Make a commitment to yourself; attend your appointments, do your homework, push yourself to use the tools and stick to your plan. Remember why you started all this to begin with. You are WORTH IT!
Are you caught in negative thinking patterns about your body image? Do you have negative self-talk about your body? Certainly obesity has some physical health risks and it is important to be concerned with being healthy and well. But when our thoughts are constantly negative and destructive or when our image of ourselves is not based in reality, it is important to challenge those beliefs because they cause us harm. Those negative thoughts are what cause us to get into bad habits to cope in the first place. So fighting that is very very important. If you look in the mirror in the morning and have negative thoughts, you should really listen to the Mel Robbins podcast and specifically her “High Five” technique. https://www.youtube.com/watch?v=WKNpcJsk-jo (I don’t get anything for promoting her work or that of anyone else. But I do think she and the other folks I share about have invaluable advice and information for you.)
EVERY DAY, find positive things about yourself. Make a list. And rather than thinking negatively about yourself, remind yourself of all of the good things about you every day.
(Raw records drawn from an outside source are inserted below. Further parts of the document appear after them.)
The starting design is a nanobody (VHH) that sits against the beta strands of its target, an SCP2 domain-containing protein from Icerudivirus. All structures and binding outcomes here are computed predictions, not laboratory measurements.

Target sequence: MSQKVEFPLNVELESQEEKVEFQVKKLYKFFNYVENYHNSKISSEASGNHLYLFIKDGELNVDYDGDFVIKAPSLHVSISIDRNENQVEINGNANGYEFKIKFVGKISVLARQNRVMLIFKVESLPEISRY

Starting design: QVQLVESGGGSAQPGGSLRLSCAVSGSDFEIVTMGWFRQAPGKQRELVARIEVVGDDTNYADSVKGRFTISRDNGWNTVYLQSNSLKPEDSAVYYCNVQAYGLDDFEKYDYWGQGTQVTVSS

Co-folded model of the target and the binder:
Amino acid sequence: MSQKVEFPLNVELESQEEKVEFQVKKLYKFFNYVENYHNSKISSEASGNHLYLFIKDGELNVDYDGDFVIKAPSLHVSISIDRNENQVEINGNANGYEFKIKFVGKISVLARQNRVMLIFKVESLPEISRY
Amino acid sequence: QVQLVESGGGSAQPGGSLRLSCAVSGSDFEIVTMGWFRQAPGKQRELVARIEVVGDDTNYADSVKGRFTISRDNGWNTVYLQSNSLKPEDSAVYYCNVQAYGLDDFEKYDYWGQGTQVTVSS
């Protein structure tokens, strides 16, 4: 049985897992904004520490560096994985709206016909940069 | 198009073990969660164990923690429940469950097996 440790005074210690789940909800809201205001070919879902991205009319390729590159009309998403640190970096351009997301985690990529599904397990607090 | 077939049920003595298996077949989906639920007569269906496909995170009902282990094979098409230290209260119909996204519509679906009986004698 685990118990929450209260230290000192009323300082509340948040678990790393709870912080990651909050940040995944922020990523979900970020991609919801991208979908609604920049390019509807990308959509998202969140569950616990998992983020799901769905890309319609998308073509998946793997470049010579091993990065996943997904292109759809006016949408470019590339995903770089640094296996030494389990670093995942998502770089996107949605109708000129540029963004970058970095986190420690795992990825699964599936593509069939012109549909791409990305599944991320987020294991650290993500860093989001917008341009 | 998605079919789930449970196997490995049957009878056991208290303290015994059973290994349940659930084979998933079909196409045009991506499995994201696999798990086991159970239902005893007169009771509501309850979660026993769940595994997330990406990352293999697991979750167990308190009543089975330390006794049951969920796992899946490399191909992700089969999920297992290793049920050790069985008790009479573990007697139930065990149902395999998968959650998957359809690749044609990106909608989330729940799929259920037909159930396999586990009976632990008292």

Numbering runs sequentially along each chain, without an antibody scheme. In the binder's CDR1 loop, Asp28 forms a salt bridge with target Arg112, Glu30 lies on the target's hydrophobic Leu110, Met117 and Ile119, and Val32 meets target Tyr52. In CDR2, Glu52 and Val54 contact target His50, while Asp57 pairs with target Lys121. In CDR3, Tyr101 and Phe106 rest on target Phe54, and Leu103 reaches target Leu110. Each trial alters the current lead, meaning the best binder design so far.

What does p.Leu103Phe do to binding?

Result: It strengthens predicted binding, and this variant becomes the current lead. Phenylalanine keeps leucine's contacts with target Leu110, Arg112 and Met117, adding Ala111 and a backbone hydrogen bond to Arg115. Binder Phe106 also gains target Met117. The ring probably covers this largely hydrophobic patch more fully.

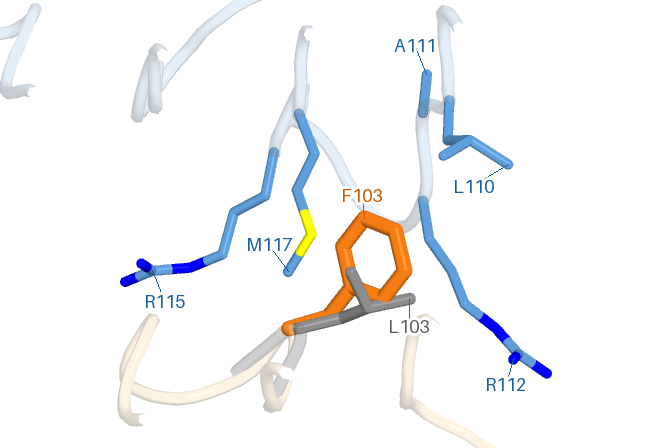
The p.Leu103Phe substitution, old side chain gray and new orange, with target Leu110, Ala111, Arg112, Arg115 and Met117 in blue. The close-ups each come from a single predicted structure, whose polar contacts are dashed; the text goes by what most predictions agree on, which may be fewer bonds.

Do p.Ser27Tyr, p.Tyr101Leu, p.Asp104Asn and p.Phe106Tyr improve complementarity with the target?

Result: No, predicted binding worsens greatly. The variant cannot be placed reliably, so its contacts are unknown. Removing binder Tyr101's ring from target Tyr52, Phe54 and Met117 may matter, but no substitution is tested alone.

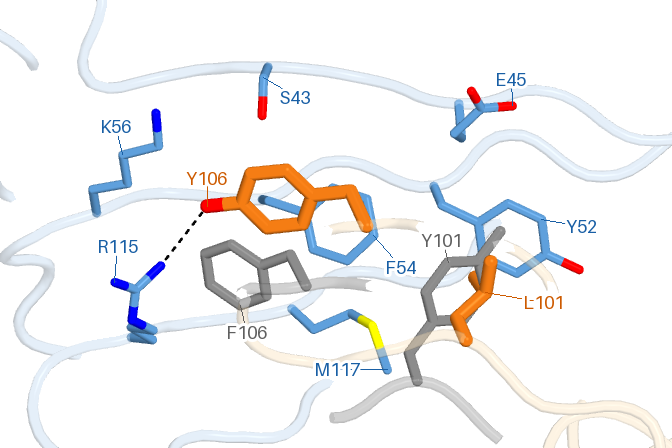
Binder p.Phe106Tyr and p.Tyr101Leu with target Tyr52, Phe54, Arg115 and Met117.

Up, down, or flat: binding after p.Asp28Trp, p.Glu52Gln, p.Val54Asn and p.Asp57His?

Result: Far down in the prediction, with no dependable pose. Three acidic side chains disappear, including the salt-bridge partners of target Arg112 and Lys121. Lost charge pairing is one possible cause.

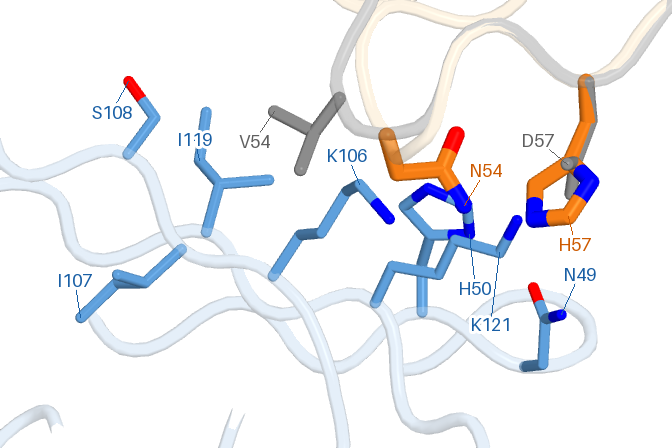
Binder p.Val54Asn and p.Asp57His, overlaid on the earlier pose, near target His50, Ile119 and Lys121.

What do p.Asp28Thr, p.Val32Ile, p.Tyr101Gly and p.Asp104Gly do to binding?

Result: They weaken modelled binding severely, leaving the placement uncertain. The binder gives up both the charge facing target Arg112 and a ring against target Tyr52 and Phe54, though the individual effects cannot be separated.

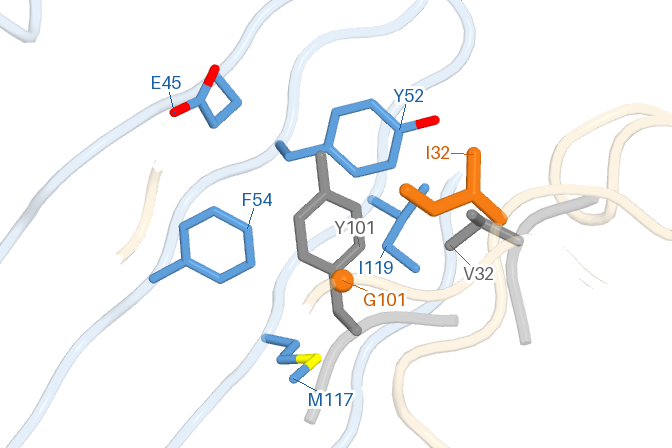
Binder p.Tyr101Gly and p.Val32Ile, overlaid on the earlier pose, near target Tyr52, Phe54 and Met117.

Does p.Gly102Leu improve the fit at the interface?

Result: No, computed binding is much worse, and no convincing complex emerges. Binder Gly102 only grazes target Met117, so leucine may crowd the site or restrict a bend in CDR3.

You could even have a rule that for every negative thought you have about yourself, you have to immediately come up with two positive thoughts to counteract them. And it is a great habit that whenever you notice that you are focusing on your physical appearance, good or bad, you also make yourself think about two things about you that are good that have nothing to do with how you look. There is nothing wrong with feeling that you look nice, we should all feel that we are beautiful. But we humans are so much more than a pretty face. And honestly, who we are in the world, the good we do, our efforts and accomplishments, our attention to our well being and striving to be healthier, helping others, being honest, ethical, and empathetic is SO MUCH MORE IMPORTANT THAN HOW WE LOOK! And these are things to really focus on and feel good about.